(The task)
Starting with the line that contains "## Trial 2: Q32Y/E50I" and stopping after the line that contains "Problem: True or false: Q32Y/E50I", copy the entries below exactly. Include nothing else.

+++++

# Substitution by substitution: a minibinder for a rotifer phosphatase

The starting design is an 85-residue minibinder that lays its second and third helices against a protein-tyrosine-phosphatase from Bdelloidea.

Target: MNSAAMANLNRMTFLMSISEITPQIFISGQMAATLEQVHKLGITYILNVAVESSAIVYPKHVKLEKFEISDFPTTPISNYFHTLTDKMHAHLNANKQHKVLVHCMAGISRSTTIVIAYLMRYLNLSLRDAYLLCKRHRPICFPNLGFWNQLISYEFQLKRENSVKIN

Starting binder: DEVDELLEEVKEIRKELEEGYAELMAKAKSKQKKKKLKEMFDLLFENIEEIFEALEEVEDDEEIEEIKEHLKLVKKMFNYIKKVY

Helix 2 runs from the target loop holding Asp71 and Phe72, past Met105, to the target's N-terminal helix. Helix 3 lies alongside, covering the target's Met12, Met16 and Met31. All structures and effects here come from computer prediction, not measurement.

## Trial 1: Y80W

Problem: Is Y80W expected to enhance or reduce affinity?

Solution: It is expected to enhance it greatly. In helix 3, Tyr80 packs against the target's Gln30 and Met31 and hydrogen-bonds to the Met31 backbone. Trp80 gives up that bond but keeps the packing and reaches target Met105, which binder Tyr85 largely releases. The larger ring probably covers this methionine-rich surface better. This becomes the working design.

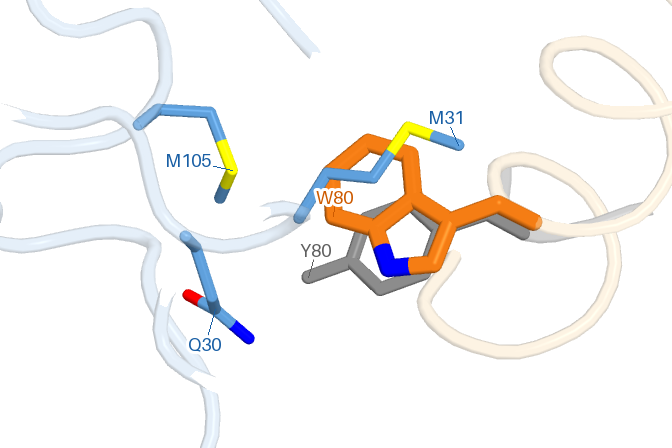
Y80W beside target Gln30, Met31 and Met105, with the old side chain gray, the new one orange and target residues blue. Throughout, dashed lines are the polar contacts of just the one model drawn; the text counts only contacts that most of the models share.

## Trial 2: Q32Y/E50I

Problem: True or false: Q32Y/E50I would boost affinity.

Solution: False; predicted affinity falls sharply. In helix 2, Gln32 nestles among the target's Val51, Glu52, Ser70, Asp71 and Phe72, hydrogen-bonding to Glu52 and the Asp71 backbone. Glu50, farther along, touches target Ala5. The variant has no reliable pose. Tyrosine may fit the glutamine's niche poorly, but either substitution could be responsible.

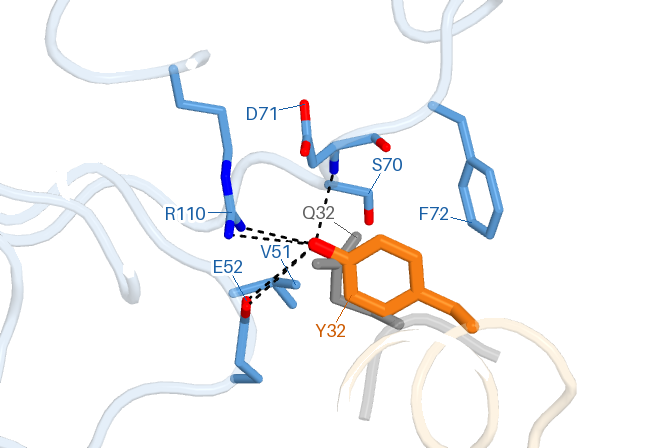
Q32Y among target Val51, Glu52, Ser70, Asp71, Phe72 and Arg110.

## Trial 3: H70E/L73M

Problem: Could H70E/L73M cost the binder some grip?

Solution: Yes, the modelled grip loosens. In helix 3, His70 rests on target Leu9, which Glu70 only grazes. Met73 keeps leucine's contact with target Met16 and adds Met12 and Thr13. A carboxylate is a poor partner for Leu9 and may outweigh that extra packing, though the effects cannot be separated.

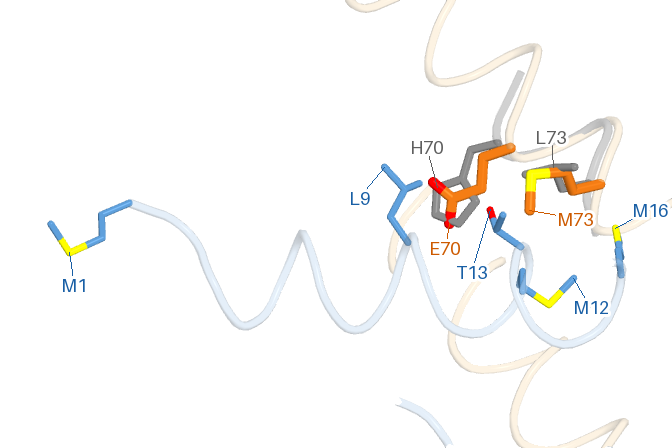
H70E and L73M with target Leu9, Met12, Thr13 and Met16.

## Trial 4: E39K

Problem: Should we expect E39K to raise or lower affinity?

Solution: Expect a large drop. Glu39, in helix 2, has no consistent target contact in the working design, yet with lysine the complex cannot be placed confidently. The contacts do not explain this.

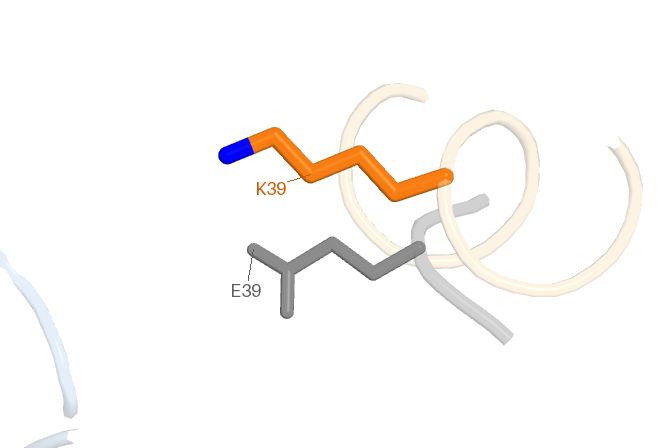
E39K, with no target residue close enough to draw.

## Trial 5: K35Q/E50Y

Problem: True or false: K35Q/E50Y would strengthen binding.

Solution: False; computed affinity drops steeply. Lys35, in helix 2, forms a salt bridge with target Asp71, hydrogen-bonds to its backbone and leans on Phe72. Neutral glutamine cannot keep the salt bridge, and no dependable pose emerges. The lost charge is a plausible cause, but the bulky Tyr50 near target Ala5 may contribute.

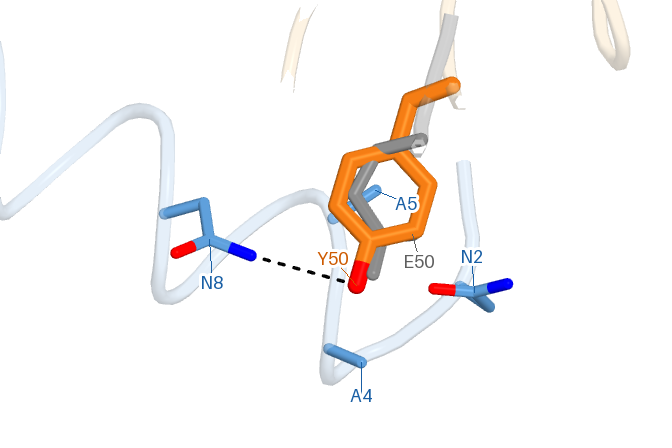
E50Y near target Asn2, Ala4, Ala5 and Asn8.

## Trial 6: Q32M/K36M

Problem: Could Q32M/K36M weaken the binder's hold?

+++++

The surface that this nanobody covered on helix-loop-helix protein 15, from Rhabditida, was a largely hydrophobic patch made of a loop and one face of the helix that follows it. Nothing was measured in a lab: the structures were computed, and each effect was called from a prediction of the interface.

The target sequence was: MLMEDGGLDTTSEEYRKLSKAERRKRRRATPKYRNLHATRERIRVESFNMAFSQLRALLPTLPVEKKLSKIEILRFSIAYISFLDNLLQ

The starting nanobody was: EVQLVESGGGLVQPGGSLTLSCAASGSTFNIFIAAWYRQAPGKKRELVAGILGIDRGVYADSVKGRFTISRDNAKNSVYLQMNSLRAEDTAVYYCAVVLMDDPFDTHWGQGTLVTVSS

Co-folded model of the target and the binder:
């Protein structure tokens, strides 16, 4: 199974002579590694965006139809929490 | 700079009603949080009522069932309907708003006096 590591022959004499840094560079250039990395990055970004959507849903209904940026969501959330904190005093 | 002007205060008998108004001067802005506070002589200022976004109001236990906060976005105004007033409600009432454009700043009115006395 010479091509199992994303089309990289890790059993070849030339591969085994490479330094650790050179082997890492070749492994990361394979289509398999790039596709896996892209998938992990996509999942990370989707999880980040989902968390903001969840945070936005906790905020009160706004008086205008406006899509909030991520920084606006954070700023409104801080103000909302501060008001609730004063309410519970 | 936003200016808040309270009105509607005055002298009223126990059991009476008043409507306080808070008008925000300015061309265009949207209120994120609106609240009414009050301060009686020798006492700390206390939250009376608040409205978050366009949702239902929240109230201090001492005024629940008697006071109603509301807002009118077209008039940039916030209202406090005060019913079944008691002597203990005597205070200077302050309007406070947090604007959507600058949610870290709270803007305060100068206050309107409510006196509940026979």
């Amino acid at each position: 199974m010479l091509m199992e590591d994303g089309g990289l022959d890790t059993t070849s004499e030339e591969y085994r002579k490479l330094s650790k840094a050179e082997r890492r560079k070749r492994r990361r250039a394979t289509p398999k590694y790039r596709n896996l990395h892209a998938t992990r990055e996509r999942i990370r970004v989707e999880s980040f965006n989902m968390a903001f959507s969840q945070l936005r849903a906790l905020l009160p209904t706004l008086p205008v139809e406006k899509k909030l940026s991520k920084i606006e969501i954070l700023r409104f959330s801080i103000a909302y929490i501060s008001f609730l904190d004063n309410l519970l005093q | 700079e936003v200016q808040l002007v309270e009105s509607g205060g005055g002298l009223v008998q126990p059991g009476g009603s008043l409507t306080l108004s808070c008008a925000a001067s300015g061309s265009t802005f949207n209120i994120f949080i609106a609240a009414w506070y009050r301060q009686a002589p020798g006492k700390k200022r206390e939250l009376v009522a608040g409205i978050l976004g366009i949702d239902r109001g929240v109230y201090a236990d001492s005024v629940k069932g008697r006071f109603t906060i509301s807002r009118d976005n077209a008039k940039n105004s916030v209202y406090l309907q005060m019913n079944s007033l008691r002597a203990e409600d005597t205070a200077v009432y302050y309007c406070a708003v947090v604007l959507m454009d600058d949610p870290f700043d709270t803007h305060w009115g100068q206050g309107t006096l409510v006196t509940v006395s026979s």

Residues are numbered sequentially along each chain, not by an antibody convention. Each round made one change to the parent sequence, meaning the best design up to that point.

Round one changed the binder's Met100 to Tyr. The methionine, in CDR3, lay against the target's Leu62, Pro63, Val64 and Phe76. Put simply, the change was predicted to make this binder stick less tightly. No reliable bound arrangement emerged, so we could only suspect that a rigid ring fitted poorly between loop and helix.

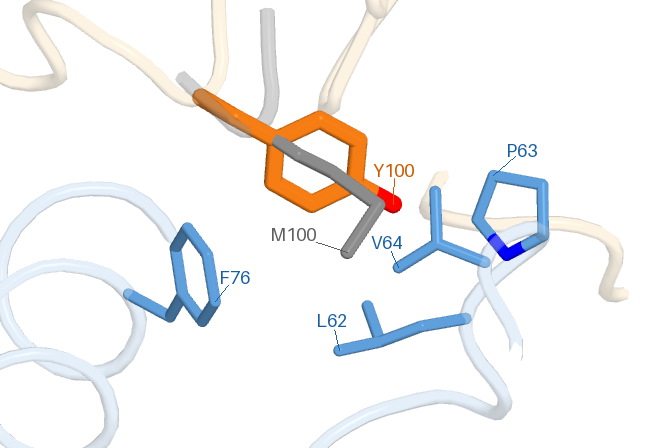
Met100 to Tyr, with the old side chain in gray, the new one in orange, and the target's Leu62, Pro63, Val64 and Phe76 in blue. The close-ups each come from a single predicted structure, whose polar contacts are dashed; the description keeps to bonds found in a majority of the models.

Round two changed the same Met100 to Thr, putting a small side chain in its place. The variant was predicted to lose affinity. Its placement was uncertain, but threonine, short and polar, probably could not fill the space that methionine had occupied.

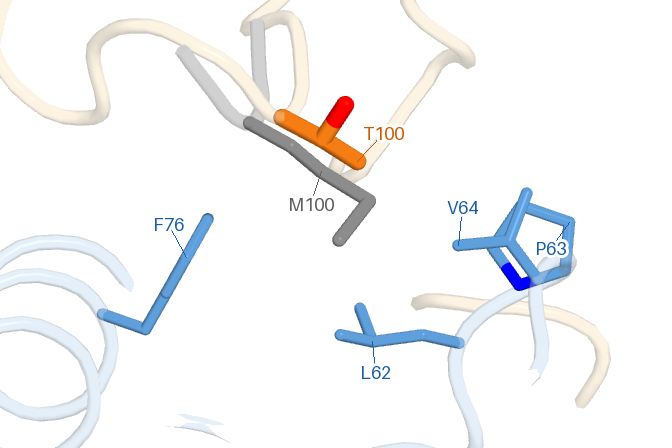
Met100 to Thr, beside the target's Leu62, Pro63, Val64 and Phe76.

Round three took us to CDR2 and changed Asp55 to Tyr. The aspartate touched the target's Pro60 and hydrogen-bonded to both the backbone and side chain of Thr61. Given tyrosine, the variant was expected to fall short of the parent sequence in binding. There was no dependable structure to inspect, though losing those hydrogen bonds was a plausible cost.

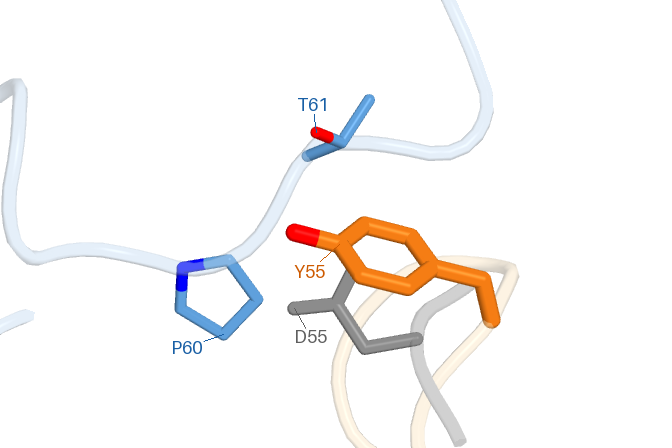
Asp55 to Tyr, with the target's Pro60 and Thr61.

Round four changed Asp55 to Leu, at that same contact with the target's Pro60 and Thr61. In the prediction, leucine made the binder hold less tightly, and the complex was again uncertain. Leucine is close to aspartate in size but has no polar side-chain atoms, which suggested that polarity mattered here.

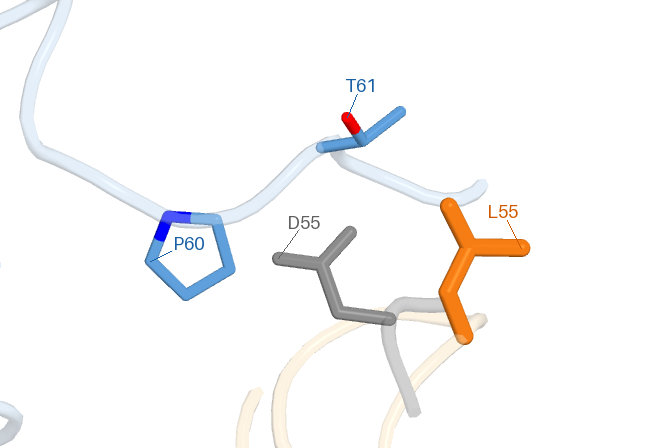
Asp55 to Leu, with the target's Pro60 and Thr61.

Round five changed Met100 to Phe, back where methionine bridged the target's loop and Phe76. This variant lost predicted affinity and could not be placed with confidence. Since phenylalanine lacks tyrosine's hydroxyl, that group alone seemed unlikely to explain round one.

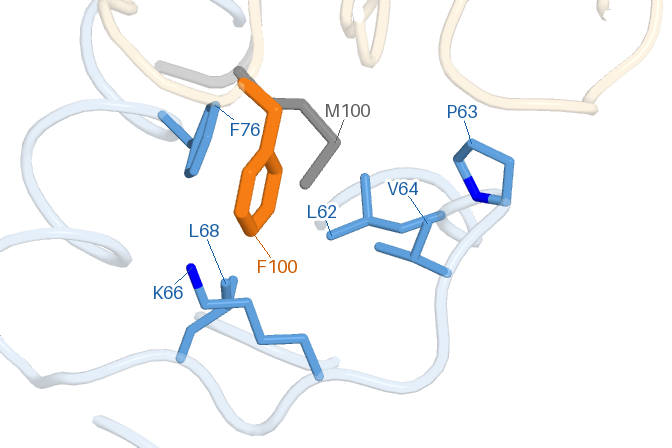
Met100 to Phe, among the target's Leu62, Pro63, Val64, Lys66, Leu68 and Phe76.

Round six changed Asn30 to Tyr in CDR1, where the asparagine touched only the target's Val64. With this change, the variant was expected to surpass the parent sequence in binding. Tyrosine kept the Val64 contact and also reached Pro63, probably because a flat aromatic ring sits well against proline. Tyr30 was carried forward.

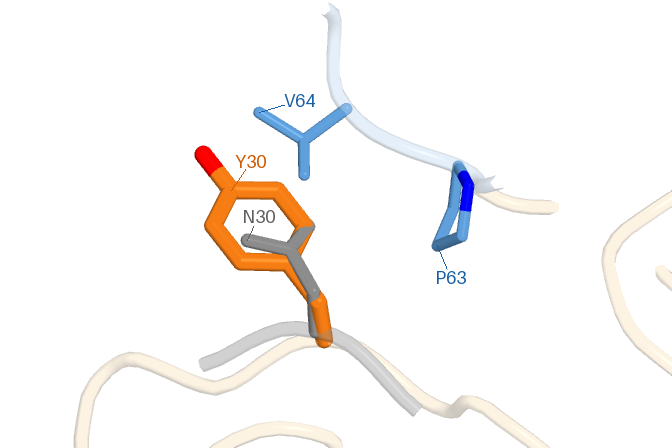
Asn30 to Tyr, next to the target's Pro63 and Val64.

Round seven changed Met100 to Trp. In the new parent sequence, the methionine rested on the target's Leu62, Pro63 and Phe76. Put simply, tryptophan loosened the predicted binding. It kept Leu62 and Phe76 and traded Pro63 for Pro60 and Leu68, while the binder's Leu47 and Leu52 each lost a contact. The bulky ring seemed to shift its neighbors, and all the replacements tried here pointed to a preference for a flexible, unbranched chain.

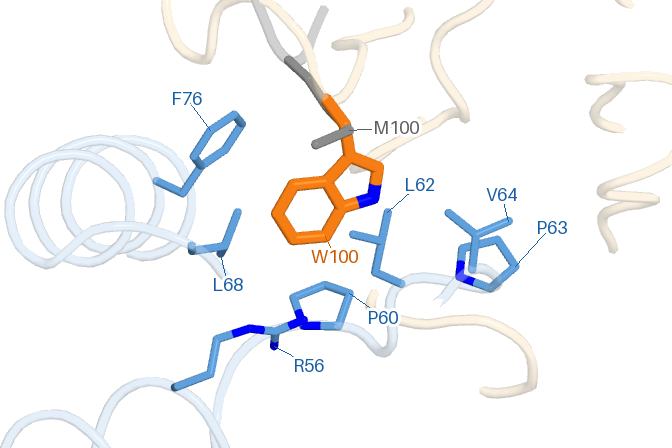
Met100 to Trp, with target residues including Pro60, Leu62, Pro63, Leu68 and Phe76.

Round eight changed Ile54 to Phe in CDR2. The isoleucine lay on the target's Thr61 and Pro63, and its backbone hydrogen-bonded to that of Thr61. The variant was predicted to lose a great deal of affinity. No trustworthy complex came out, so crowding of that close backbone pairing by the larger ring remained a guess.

+++++

(Output for this task)
## Trial 2: Q32Y/E50I

Problem: True or false: Q32Y/E50I would boost affinity.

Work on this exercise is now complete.